Situated at the corner of campus just across Michael Street from the Centers for Disease Control and Prevention, the new School of Nursing is literally a gateway building to the Emory campus. The “main” entrance to the building—Emory did not want to mar the building’s Clifton side with a driveway or turnaround—is located snugly off of Michael Street close to the Rollins Research Building and the School of Public Health. A paved walkway leads straight to the bridge over the railroad tracks and into the heart of campus.

“The design is in keeping with the Campus Master Plan and the idea of a pedestrian campus,”said Ann Bavier, assistant dean for development.

Just inside the main entrance is a spacious foyer and, appropriately, the school’s admissions office.

Off the foyer is the student lounge—also, Bavier said, deliberately located, as it puts student life front and center in the building’s functionality.

When it comes to classroom and educational spaces, there is simply no comparison between the new building and the old.

“In the other building, we had one lab that was used for everything from teaching anatomy and physiology to teaching nurse practitioners how to do complete physicals,” said Darla Ura, associate clinical professor of nursing.

Now the school has several labs for patient assessment simulation, basic nursing skills, laboratory procedures, and physical examinations.

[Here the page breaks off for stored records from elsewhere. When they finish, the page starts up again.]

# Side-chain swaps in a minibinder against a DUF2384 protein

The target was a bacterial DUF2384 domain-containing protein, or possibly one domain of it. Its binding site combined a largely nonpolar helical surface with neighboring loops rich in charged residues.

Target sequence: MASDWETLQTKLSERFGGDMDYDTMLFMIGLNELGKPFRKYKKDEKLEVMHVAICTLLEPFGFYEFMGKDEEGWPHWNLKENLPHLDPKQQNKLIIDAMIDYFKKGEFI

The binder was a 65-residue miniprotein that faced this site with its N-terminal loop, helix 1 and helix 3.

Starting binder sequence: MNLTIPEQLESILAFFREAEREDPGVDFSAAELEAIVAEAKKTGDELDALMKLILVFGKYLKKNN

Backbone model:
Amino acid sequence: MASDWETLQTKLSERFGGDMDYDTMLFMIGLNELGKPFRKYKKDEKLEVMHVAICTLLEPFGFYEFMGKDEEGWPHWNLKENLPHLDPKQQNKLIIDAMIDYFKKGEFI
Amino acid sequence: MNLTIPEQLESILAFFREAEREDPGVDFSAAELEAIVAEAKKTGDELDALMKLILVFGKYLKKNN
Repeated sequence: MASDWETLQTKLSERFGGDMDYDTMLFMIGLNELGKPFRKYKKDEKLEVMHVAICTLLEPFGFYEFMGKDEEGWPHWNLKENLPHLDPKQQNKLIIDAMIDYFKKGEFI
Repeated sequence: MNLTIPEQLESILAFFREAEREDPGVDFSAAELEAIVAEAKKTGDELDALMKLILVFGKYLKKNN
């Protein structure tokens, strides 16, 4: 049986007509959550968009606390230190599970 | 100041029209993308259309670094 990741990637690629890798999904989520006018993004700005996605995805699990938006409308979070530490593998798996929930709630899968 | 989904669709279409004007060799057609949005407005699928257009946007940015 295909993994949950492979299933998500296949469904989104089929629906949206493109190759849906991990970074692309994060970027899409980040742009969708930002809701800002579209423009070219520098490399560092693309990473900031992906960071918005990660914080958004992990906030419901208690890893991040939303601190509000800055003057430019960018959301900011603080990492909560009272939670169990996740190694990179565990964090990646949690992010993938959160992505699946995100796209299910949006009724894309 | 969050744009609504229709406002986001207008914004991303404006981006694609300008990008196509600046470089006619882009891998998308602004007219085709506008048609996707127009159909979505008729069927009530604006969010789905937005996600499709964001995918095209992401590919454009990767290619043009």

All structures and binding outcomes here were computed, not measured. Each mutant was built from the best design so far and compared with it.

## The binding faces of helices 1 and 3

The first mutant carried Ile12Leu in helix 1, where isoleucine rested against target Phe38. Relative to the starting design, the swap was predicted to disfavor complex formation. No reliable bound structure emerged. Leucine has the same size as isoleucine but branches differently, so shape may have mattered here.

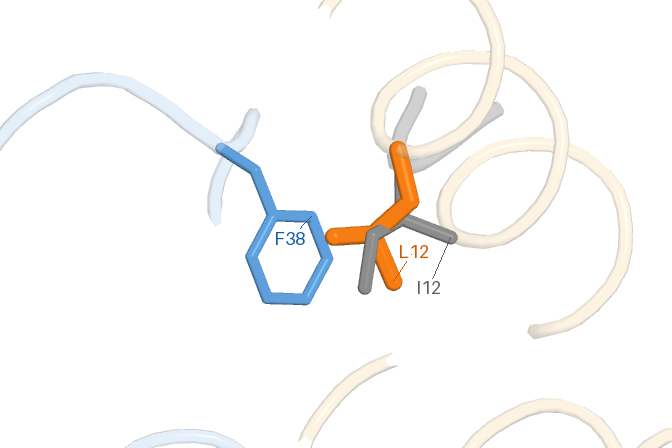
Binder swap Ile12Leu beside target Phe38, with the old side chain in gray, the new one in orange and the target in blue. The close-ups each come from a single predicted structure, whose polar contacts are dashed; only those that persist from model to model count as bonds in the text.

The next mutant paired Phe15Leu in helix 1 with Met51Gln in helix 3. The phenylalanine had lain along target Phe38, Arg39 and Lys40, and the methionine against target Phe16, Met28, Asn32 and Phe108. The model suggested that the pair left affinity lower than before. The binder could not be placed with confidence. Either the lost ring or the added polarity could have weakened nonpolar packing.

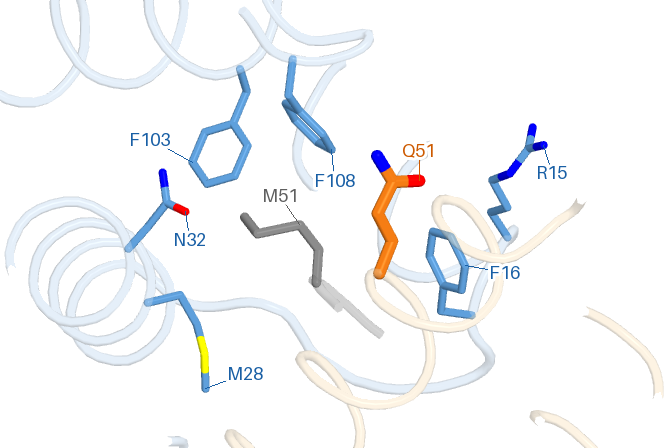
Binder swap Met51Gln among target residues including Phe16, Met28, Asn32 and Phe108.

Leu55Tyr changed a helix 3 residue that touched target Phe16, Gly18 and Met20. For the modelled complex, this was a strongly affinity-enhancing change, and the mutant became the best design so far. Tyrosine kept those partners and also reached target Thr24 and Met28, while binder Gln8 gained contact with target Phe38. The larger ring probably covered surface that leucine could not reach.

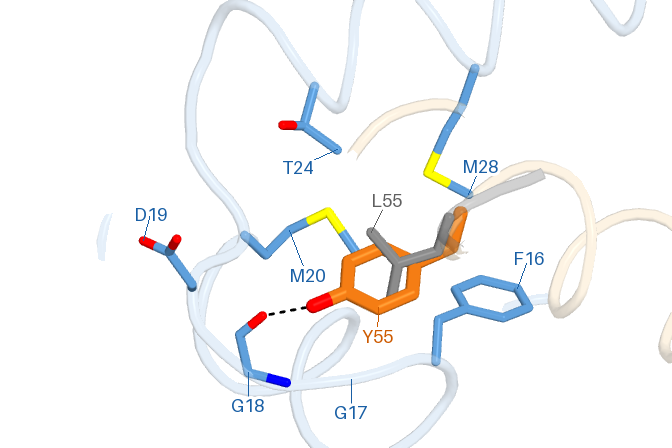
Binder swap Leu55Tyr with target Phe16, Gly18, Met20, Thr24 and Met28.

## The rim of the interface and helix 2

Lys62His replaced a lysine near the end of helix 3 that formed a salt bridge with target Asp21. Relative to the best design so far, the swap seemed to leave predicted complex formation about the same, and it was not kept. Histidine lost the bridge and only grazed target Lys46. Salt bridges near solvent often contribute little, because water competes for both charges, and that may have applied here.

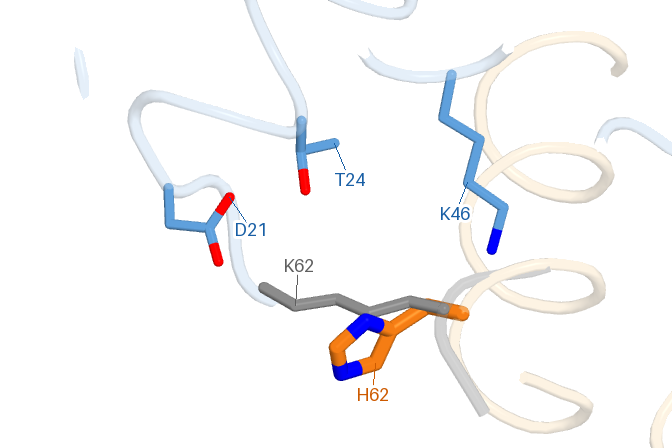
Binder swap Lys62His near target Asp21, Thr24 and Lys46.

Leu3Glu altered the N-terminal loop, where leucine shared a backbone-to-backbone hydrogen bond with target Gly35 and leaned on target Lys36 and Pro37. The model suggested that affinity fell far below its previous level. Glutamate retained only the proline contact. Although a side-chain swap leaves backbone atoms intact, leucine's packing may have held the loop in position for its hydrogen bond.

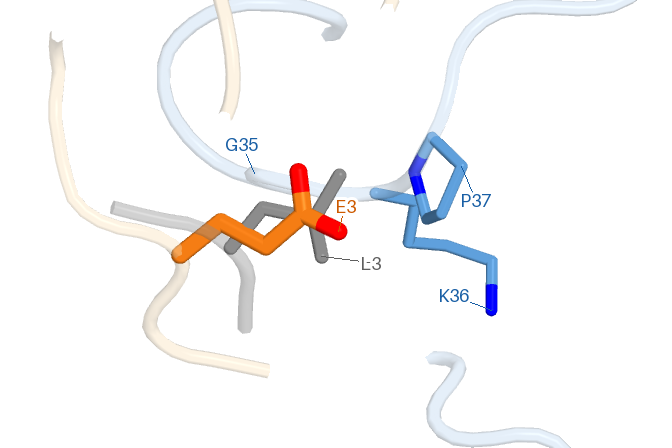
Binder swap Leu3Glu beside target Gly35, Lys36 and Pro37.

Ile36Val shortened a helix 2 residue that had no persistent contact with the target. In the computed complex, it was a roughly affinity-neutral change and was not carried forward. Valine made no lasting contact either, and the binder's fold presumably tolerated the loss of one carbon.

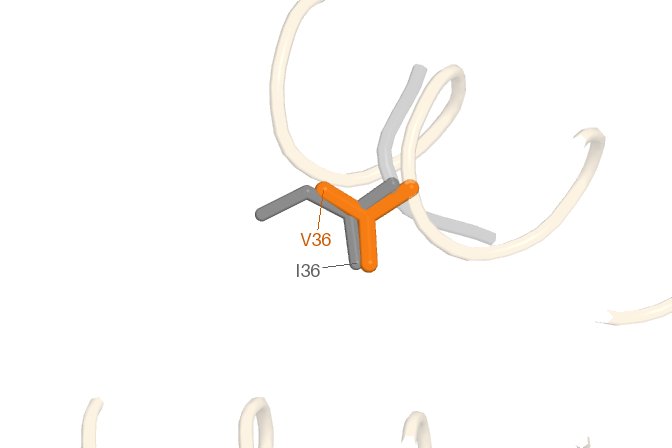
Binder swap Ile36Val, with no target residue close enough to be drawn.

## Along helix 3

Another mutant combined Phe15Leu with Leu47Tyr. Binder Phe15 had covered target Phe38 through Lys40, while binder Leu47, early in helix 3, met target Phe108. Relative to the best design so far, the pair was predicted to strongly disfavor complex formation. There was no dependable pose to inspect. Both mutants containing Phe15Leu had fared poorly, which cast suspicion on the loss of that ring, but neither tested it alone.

The building’s lecture halls are fitted with the latest technology including podium-controlled audio-visual equipment and desks with connections for laptop computers.

“In hospitals now, patients are more acutely ill, so it’s very difficult to take a student into the clinical setting and have them actually be exposed to real life situations,” Ura said. “What we can do now is simulate an actual clinic environment, and the students, without having the stress of actually working on a person, can take the theory they’ve learned, solidify it, and practice putting it to use.”

The building also features some unique ideas. Its top two floors house faculty and administrative offices, and they can be access-controlled after hours, making the bottom floors available for community use while professors and/or administrators can feel secure working upstairs.

Also, the building’s bottom floor has an underground hallway connecting it to the School of Public Health next door.

Since the new nursing building’s classroom spaces are generally larger than public health’s, the two schools can share space and have a convenient physical connection in inclement weather.

The School of Nursing will hold an official ceremony opening its new home on Thursday, March 1, at 3:30 p.m. The event will be open to the entire Emory campus.